Dorong reformasi perpajakan yang lebih adil
Beban pajak di Indonesia masih cenderung timpang antara pusat dan daerah. Pajak dengan revenue besar masih dikendalikan pusat, membuat banyak daerah ketergantungan pada transfer dari pusat. Jika tidak ada reformasi pajak, pemerintah daerah mungkin cuma punya pilihan menaikkan pajak-pajak daerah yang akan ditanggung masyarakat.
Komitmen ini merespon tuntutan dari
Konteks
Kebijakan efisiensi anggaran pada era pemerintahan Presiden Prabowo membuat dana transfer dari pusat ke daerah (TKD) banyak terpangkas.
Agustus 2025, protes besar-besar pecah di Pati pasca Bupati Sudewo menaikkan Pajak Bumi dan Bangunan sebesar 250 persen; disinyalir akibat pemotongan TKD yang mengakibatkan pemerintah daerah perlu mencari cara untuk tetap dapat membiayai pemerintahan tanpa bergantung ke pusat.
Pemotongan TKD dikhawatirkan akan berdampak terhadap keberlangsungan pembangunan dan ketahanan fiskal daerah. Komite Pemantauan Pelaksanaan Otonomi Daerah (KPPOD) mencatat sekitar 60-70 persen daerah masih mengandalkan transfer dari pusat. Bahkan, ada daerah yang 80-90 persen APBD-nya mengandalkan pendapatan dari TKD.
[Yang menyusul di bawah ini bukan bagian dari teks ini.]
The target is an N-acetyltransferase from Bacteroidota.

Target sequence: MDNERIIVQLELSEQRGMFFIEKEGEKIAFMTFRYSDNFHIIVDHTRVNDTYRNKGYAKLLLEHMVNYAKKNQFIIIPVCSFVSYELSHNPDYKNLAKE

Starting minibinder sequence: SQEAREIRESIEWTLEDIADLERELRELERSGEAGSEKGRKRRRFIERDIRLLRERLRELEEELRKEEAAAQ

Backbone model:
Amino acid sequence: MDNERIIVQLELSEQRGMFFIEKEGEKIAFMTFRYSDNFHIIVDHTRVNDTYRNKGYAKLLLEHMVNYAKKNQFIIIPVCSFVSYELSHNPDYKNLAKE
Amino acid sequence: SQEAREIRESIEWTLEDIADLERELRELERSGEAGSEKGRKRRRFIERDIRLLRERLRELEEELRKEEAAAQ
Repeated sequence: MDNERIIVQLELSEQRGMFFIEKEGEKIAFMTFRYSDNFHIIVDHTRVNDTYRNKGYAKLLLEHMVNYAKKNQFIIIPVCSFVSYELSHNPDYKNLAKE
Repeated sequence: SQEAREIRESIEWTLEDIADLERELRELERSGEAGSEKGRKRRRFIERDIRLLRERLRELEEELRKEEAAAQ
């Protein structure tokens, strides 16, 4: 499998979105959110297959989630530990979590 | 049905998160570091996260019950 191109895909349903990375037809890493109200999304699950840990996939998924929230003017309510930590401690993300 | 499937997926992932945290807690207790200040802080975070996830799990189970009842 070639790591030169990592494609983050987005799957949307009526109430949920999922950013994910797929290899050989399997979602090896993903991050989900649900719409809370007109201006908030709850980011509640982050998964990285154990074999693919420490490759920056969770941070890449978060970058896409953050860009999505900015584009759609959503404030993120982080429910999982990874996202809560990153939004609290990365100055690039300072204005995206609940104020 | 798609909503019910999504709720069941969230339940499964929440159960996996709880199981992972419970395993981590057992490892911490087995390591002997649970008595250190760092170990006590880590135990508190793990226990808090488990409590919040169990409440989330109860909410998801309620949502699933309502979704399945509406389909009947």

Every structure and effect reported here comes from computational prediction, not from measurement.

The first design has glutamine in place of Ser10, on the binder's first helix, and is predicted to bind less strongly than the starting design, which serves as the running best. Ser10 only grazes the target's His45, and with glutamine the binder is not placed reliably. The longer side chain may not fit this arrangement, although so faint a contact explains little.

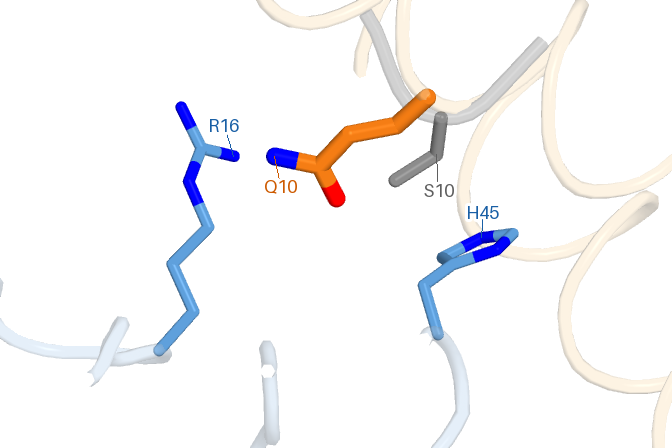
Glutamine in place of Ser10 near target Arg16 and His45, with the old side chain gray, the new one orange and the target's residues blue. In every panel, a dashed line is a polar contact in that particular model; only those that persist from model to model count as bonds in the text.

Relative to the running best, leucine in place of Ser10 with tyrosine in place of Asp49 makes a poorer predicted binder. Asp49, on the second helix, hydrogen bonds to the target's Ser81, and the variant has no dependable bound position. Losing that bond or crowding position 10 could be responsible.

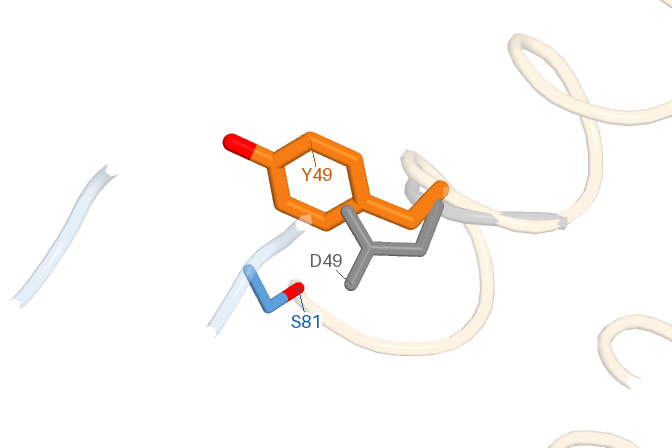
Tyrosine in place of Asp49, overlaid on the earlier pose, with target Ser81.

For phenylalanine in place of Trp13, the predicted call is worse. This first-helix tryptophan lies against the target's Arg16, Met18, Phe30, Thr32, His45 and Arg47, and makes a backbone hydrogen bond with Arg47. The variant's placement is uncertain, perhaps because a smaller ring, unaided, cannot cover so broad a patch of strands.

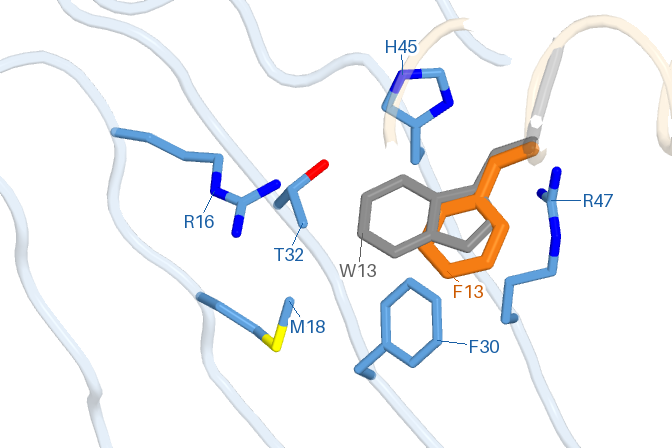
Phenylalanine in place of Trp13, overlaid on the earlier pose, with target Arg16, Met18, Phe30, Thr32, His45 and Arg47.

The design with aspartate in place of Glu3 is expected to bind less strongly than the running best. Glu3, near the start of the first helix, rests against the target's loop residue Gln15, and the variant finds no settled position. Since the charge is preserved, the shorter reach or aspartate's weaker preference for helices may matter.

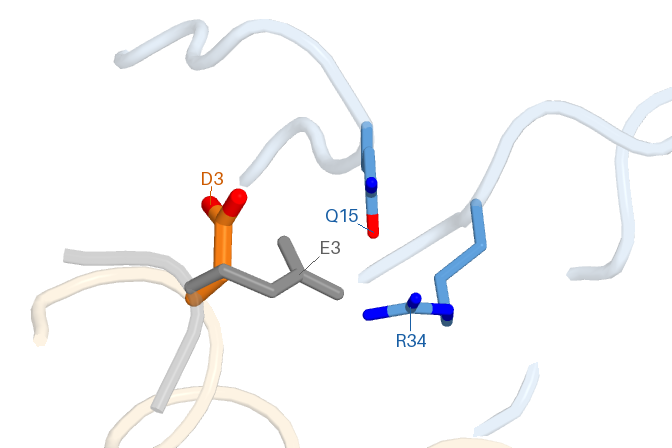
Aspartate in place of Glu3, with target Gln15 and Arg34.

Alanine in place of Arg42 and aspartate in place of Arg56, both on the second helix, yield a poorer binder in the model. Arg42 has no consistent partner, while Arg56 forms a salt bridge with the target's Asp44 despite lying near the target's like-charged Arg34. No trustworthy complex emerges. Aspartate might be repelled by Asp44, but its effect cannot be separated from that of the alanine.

Saat ini pajak-pajak yang besar seperti PPh Badan dan PPN masih masuk ke pusat seluruhnya. PPh perorangan dan migas hanya sebagian kecil yang dibagi ke daerah. Pemda hanya dapat pendapatan dari pajak-pajak seperti pertambangan minerba, PBB, pajak reklame, dan pajak hotel dan restoran. Inilah yang membuat banyak daerah-daerah sangat bergantung pada Transfer ke Daerah dari pusat.